Ulstrasound Doppler measuring negative velocities in churn flow indicating instantaneous reverse flows. Image from GE.

The analysis was verified through extensive experimental data collected at NEL and SwRI (Southwest Research Institute), as well as GE’s in-house experimental facility, demonstrating that liquid velocity and in turn liquid flow rate can be estimated using the Doppler technique with high accuracy.

“Unlike traditional approaches which use a slip correlation to derive the liquid velocity from other more easily measureable quantities such as the mixture velocity, the Doppler measurement can provide liquid velocity information without the need for complex slip models or any other additional pieces of information,” says Rammophan and Genesan.

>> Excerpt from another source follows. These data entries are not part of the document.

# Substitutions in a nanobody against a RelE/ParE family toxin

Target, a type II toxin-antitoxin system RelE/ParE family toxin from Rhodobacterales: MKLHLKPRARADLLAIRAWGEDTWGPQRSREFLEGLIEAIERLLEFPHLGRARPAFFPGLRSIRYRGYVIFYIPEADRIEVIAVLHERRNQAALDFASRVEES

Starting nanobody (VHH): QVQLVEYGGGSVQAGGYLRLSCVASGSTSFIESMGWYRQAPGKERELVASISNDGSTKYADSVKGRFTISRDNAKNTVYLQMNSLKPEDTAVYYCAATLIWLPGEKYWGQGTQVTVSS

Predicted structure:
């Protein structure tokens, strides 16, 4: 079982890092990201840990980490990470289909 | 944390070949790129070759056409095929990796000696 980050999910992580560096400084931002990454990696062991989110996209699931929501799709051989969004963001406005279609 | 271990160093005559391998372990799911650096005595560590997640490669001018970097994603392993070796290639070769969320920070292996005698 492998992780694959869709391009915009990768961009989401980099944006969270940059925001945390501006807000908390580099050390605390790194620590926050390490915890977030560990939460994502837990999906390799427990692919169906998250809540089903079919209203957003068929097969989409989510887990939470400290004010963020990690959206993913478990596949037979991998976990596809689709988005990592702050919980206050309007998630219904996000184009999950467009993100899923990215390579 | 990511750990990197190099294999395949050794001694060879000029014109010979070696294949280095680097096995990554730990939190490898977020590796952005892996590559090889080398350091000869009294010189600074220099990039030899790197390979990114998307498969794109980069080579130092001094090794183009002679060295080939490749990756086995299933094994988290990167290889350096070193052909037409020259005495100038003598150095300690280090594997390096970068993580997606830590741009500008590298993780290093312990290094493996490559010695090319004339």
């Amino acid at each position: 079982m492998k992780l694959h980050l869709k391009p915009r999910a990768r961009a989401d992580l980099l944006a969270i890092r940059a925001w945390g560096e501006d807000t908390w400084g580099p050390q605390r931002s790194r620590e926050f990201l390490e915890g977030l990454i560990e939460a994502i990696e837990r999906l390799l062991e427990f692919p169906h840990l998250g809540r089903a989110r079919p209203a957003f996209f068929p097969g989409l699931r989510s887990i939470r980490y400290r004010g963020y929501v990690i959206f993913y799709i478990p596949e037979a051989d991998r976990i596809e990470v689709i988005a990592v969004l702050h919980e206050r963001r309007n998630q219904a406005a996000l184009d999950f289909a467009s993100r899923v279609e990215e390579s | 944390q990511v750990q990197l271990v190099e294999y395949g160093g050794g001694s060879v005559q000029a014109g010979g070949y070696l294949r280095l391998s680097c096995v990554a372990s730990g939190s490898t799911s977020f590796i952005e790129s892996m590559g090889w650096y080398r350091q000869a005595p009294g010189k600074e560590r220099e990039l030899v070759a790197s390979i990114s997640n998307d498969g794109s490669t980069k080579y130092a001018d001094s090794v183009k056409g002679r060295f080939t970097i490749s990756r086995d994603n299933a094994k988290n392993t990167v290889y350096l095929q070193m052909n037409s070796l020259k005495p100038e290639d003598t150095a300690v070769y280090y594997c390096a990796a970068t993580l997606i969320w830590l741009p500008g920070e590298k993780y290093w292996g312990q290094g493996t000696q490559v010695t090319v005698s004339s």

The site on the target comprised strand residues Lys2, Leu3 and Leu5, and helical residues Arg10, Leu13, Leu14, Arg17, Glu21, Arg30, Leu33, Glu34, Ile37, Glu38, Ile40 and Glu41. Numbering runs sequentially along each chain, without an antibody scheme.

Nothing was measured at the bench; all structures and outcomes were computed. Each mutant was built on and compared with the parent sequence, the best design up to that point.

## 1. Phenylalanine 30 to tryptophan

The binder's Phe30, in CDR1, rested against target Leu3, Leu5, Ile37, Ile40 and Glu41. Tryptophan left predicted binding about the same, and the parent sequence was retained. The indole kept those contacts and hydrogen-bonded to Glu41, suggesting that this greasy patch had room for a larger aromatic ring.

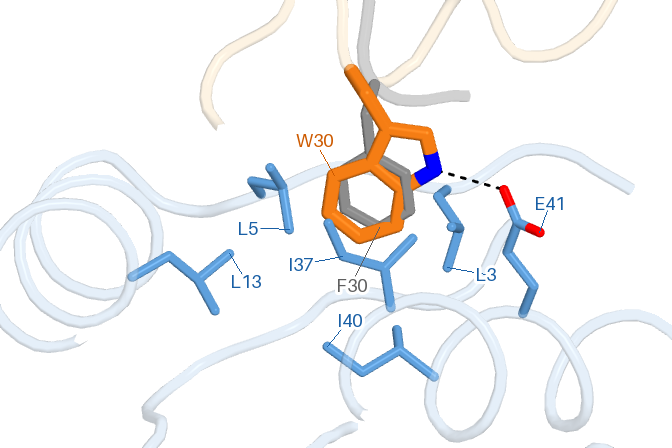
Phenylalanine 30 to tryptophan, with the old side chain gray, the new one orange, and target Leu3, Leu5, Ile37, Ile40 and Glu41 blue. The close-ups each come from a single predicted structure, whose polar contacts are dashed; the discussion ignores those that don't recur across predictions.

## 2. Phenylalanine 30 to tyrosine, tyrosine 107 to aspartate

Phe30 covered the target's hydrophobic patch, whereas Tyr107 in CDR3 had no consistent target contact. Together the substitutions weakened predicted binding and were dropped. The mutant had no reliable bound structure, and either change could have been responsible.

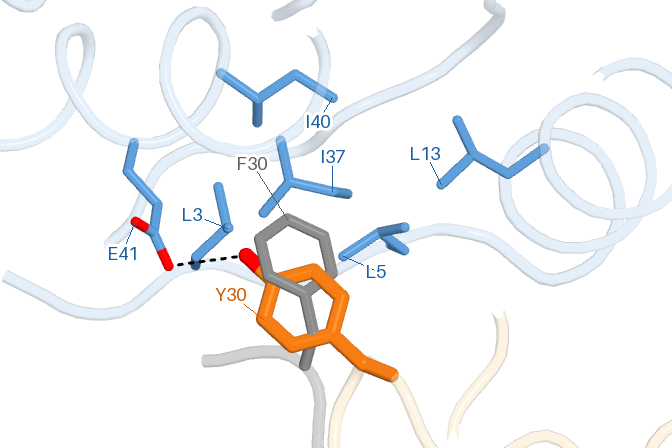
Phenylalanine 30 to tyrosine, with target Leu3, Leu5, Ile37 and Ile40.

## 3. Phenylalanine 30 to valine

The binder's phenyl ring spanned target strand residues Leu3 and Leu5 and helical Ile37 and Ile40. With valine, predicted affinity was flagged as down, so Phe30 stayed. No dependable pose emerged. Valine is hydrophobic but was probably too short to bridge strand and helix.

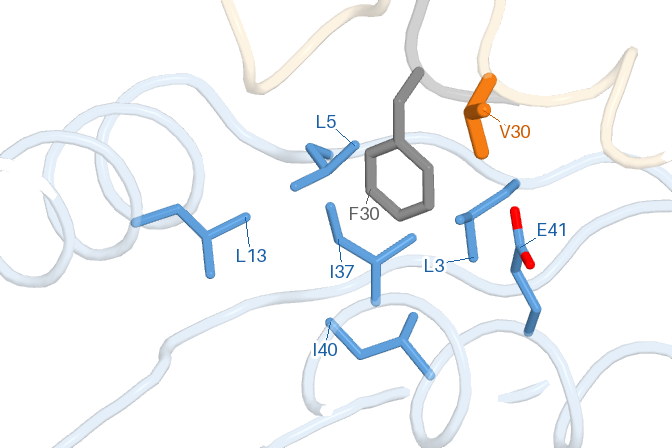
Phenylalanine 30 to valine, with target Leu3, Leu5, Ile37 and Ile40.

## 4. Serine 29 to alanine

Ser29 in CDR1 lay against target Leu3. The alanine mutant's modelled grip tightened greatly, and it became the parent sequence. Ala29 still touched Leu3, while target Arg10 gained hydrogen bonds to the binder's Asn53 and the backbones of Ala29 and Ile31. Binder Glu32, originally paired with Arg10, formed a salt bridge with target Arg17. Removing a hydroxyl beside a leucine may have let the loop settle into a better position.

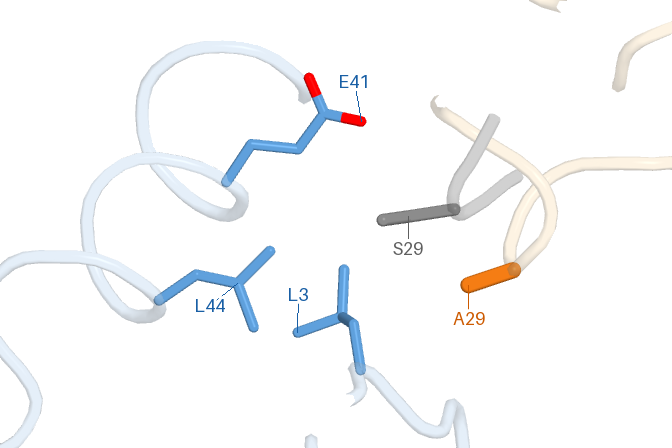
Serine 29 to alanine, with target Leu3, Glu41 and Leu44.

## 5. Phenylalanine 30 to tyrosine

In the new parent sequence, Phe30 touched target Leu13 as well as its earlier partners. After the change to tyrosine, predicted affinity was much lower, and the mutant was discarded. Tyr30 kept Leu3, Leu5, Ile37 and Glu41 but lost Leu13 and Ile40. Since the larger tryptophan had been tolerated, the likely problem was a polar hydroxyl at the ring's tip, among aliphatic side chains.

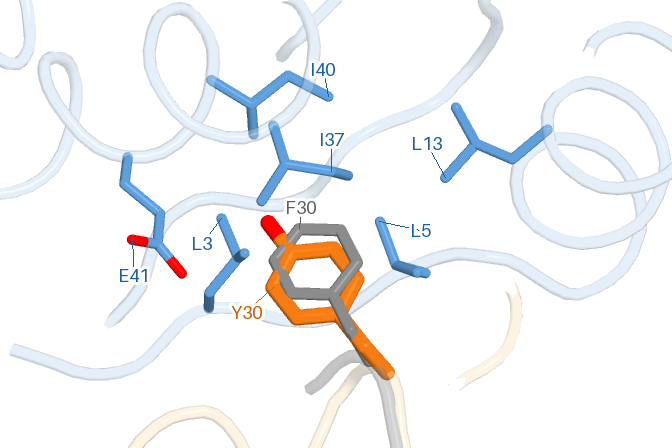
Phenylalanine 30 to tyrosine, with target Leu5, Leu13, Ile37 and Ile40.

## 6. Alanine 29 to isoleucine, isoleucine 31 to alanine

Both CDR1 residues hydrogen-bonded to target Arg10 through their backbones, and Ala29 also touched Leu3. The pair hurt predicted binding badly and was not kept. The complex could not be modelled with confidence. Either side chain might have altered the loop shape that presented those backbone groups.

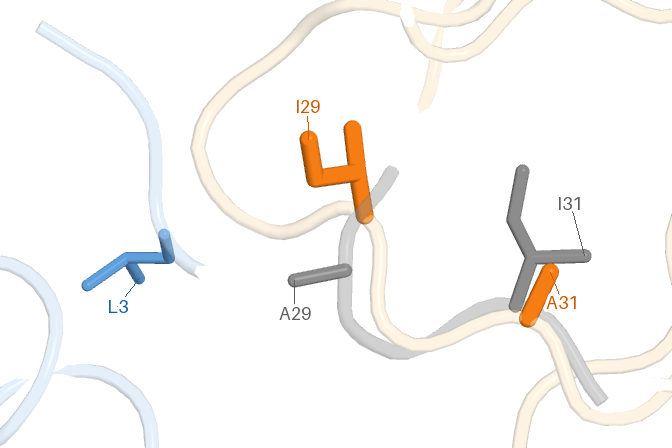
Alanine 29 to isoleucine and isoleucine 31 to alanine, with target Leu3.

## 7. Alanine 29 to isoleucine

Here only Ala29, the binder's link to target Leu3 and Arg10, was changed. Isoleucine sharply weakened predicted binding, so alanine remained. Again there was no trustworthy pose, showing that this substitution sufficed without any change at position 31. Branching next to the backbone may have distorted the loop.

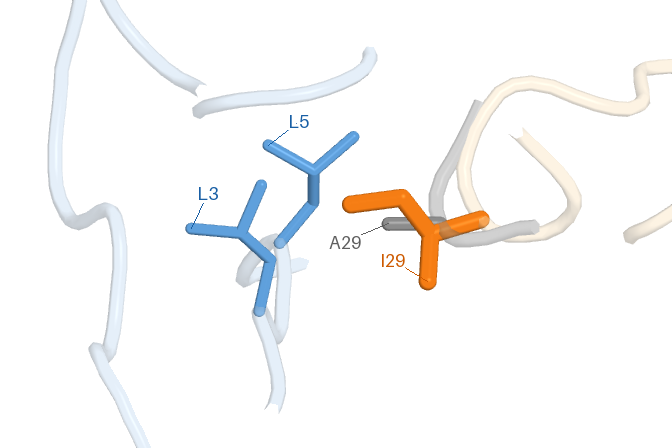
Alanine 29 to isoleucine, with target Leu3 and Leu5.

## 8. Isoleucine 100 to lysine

“This adds to the robustness and reliability in the flow rate measurement. Moreover, the proposed technique also resolves the measured velocity both temporally and spatially thus creating an information rich picture of the flow variations. This information in conjunction with other sensor information can provide critical parameters that can be used as inputs to flow models, thus increasing the overall accuracy of a meter.”


Uncertainties around modeling was put under the spotlight by Phillip Stockton, from Accord Energy Solutions Ltd – UK. He believes more can be done to calculate uncertainties in simulation factors more robustly.

“The main purpose of simulation models within hydrocarbon allocation systems is to provide information regarding how hydrocarbons are behaving in a process plant,” he says.

“Allocation algorithms often include factors generated by these models. In calculating the uncertainty in the quantities allocated to each party in an allocation system, the uncertainty in the factors supplied from a simulation has to be accounted for. The uncertainty in the measured quantities is often known with a good degree of confidence but the available data on what the uncertainty of, for example, a shrinkage factor is, is not known and usually arbitrarily assumed to be a value of say ±5%.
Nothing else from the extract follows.